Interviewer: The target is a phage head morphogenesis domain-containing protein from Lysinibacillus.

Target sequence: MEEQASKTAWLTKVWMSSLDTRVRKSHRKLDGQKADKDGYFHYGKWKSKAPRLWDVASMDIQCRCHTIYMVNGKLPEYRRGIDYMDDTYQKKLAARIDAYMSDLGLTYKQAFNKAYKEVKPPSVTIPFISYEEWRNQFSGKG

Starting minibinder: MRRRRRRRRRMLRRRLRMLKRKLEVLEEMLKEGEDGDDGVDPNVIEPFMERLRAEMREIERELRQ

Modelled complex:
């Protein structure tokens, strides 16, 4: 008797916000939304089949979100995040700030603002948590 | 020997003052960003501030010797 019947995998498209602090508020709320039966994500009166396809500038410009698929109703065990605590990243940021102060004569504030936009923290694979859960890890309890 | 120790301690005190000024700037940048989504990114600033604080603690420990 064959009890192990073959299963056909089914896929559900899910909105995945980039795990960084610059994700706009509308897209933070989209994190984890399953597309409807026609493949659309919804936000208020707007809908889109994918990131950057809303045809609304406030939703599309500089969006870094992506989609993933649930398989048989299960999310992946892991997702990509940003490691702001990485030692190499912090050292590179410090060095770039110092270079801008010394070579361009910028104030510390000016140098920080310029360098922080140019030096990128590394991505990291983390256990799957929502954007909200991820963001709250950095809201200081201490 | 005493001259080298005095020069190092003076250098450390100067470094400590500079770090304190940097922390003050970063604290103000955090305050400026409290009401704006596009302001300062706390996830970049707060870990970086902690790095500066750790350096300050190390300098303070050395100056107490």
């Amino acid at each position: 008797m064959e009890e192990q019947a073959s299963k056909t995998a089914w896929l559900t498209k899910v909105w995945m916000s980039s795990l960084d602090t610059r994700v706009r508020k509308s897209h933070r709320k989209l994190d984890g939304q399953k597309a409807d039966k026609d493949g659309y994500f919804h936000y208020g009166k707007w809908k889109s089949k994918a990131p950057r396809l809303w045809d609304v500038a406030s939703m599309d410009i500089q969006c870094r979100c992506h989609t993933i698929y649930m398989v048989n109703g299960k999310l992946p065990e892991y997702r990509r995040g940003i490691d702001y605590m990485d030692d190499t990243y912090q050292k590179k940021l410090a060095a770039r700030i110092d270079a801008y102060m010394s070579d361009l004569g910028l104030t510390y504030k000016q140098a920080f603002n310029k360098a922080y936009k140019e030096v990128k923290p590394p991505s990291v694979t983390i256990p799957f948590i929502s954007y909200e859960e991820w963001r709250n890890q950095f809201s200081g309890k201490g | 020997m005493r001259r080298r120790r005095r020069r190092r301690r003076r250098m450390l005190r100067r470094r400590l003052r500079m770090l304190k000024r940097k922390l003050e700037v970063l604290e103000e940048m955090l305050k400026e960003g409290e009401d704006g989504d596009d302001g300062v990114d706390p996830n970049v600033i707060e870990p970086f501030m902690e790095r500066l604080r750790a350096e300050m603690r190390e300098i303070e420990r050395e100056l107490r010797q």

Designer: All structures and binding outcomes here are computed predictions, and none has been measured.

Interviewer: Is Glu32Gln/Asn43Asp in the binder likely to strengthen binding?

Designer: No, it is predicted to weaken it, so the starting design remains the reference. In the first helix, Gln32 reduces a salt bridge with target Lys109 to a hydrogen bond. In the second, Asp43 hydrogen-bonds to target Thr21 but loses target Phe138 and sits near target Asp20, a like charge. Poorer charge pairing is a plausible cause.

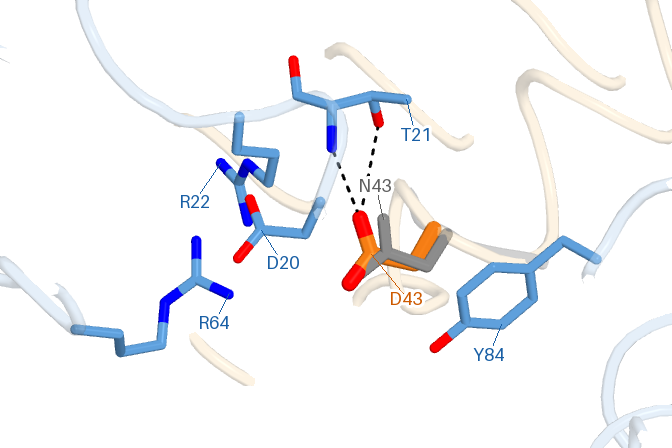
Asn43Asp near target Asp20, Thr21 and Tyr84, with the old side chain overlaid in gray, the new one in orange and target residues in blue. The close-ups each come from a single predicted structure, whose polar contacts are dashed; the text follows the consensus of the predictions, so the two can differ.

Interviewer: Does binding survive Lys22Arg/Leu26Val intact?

************

▶ Required work: Reproduce each line of the records in which "binding" appears.

▶ Answer to the problem:
Designer: All structures and binding outcomes here are computed predictions, and none has been measured.
Interviewer: Is Glu32Gln/Asn43Asp in the binder likely to strengthen binding?
Interviewer: Does binding survive Lys22Arg/Leu26Val intact?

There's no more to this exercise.